IL-4 Producing Cells
IL-4 was first shown to be a product of Th2 cells in the classical Mosmann and Coffman Th1/Th2 experiment. However, additional cell types have now been shown to have the capacity to produce IL-4. These include NK T cells (Yoshimoto et al., 1995), basophils (Seder et al., 1991), mast cells (Brown et al., 1987; Plaut et al., 1989) eosinophils (Nonaka et al., 1995; Moqbel et al., 1995). Type II innate lymphoid cells (ILC2 cells) (Moro at al., 2010; Neill et al., 2010; Price et al., 2010) and multipotent progentors type 2 (Saenz et al., 2010) are good producers of IL-13 and IL-5 when stimulated by IL-33 but they fail to produce IL-4 in response to this stimulant. However, if stimulated with PMA and ionomycin, ILC2 cells do produce IL-4.
Indeed, as a general rule, IL-4 production requires a stimulant that elevates intracellular free calcium and its production is in most instances complete inhibited by Cyclosporin A whereas IL-13 production even in response to PMA and ionomycin is only partially sensitive to Csa and, in response to cytokine stimulation, completely resistant (Guo et al., 2008).
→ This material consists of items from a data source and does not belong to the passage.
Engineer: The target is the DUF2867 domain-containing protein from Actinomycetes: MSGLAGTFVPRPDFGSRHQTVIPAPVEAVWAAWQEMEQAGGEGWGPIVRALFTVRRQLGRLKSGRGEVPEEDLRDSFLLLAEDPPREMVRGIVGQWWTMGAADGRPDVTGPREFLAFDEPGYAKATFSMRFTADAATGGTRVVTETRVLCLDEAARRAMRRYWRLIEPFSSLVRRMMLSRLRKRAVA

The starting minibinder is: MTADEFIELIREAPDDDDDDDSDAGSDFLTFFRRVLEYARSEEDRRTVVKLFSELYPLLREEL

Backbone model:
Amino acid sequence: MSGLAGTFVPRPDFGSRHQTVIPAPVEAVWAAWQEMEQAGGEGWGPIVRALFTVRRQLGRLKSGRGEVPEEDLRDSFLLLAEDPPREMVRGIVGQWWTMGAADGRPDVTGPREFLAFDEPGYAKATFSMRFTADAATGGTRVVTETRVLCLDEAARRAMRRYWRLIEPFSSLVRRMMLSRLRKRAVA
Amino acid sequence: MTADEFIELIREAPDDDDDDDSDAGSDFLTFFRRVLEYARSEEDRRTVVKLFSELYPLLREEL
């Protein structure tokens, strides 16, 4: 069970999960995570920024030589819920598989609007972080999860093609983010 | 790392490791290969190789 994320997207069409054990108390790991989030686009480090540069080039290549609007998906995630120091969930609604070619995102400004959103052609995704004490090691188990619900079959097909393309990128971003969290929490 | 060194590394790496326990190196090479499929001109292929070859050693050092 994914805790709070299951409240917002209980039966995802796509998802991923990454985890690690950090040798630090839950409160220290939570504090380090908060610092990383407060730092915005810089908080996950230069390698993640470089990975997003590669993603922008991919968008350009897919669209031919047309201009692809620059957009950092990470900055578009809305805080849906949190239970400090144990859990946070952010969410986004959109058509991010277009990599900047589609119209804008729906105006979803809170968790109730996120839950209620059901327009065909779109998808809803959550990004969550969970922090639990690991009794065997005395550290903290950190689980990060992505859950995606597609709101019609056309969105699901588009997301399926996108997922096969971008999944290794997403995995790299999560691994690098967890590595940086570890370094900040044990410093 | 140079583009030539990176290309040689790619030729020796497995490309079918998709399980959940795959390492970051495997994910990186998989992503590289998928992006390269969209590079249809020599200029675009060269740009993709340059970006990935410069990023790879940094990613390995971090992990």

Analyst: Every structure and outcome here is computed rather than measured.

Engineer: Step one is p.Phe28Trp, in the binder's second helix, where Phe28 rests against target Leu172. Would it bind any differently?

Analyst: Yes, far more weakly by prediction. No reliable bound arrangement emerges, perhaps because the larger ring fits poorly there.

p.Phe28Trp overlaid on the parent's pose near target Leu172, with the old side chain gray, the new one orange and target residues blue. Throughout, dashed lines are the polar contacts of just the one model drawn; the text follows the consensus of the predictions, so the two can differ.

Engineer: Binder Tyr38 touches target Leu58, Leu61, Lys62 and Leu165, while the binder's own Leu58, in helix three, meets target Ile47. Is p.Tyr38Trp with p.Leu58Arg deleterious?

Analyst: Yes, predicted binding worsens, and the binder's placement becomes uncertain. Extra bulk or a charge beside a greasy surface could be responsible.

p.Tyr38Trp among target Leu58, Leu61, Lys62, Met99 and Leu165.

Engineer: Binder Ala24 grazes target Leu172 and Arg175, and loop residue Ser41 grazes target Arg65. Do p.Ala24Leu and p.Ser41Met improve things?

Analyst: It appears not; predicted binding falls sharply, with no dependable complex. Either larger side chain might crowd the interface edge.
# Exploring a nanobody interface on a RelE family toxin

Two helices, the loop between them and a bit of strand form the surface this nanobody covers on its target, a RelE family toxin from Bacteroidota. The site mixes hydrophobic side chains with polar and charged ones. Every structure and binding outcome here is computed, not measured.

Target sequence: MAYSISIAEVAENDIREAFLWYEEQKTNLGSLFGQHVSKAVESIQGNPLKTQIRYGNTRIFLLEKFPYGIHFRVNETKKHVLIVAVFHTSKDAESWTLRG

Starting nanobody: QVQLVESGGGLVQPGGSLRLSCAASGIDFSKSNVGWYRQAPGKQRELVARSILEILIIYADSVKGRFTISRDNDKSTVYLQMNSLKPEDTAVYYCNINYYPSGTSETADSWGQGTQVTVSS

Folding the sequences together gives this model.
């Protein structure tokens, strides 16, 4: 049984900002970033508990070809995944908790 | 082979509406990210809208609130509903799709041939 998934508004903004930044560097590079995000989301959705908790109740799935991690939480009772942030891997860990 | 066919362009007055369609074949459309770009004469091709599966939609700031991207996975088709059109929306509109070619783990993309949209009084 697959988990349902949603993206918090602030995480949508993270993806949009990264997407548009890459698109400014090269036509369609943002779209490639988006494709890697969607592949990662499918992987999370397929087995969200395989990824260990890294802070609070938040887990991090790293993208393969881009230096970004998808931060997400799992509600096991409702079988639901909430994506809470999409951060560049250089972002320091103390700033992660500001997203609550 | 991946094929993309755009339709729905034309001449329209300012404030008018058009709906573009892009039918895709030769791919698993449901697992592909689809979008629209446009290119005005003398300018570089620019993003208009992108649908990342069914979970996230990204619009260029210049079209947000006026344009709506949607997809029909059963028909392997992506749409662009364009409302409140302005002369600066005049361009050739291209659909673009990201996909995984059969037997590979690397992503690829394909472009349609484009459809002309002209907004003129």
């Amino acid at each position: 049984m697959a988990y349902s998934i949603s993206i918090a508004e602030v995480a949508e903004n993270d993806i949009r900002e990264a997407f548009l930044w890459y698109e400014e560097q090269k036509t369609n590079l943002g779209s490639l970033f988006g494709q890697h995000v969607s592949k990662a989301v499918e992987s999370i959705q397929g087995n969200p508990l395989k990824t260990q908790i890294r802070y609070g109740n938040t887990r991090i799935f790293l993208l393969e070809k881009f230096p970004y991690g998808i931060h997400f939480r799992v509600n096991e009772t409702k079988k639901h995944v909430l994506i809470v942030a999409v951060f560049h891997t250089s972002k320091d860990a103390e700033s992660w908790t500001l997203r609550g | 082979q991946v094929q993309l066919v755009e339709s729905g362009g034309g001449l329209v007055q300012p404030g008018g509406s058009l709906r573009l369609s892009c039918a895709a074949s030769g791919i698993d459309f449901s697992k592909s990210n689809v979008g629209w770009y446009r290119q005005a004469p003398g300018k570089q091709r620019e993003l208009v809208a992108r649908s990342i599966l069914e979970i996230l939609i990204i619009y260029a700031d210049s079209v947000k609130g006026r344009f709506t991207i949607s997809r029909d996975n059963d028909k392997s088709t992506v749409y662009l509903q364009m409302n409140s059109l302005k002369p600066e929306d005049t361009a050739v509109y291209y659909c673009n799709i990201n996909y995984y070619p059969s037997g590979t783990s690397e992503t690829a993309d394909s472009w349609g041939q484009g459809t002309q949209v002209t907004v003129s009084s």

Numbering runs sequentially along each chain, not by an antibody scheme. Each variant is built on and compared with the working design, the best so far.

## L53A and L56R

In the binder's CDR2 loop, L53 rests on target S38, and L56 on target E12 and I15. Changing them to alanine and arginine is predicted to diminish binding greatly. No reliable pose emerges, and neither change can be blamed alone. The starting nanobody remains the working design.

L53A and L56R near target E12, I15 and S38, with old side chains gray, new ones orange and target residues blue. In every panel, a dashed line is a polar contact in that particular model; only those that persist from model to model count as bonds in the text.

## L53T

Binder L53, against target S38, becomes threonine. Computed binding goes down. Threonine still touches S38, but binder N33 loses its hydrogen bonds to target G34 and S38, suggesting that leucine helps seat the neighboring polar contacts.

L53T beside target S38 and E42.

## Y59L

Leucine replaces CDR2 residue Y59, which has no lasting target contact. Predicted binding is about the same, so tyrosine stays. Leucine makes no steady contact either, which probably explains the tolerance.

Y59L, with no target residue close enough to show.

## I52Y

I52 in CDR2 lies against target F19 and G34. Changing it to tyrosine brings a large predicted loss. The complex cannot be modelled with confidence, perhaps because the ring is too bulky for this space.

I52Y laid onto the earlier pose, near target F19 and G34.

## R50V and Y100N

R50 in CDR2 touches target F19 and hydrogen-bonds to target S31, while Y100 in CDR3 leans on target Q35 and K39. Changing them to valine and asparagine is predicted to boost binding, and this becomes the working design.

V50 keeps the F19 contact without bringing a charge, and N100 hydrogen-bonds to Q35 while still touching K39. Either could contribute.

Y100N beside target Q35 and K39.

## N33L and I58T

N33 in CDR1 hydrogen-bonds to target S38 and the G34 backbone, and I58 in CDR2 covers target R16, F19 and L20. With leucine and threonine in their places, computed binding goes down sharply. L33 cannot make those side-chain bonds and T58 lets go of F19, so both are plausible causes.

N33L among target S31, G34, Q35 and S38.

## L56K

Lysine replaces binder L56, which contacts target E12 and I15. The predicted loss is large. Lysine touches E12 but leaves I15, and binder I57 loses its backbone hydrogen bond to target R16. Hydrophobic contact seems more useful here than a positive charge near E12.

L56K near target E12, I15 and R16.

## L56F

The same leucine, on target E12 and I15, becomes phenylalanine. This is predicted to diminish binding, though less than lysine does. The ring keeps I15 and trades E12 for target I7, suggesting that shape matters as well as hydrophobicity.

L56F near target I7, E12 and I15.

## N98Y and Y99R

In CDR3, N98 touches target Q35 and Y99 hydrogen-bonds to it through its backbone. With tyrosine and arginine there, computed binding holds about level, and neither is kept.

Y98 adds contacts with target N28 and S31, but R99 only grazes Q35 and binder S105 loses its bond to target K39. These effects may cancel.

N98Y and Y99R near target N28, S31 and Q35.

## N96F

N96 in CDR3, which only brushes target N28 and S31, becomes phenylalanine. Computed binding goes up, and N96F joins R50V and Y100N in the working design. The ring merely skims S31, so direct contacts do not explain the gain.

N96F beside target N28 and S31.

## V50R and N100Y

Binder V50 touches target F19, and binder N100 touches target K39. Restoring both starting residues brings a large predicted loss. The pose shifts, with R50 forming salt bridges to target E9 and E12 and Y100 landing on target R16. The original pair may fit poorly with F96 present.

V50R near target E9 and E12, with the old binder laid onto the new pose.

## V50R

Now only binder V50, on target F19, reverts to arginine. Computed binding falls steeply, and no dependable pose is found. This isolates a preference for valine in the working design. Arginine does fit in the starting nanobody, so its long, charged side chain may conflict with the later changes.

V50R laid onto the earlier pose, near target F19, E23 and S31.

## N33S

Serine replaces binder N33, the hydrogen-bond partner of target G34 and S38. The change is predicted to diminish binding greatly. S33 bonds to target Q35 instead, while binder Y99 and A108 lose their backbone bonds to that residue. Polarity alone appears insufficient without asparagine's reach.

The one cell type whose production of IL-4 does not fit the simple model of receptor driven stimulation of transcription, translation and secretion is the eosinophil. It has been argued that in eosinophils, IL-4 is found with in granules and is secreted in the course of piece-meal degranulation characteristic of eosinophils (Bandiera-Melo et al., 2001).
Last Words
IL-4 is the quintessential regulatory cytokine, playing a role in a vast number of immune, and as increasingly recognized, non-immune functions. At the time of its discovery, we little imagined how broad its functionality would be nor did we envisage the possibility that blocking its receptor would prove to be a medically valuable strategy, as has now been shown with the demonstrated efficacy of Dupilumab in moderate to severe asthma (Wenzel at al., 2013) and in atopic dermatitis (Beck et al., 2014), although the 26 year time span from the first description of the IL-4 receptor to its demonstrated efficacy as a therapeutic in humans is rather daunting. The IL-4 field has grown enormously from the first experiments that Maureen Howard and I did to one in which Pubmed now lists more than 23,500 papers on this subject. The new findings on its role in energy metabolism, muscle regeneration and learning and memory lead me to expect that the field is far from “mature” and that many exciting new discoveries lie in the future.
Acknowledgments
The work cited in this paper from my research group was supported by funding from the Division of Intramural Research of the National Institute of Allergy and Infectious Diseases. All animal experiments were conducted under the approval of the NIAID Animal Care and Use Committee.
I thank my current and former post-doctoral fellows and my many colleagues for their efforts to advance our knowledge of the biology of IL-4 and related issues and for their many conversations that illuminated this subject.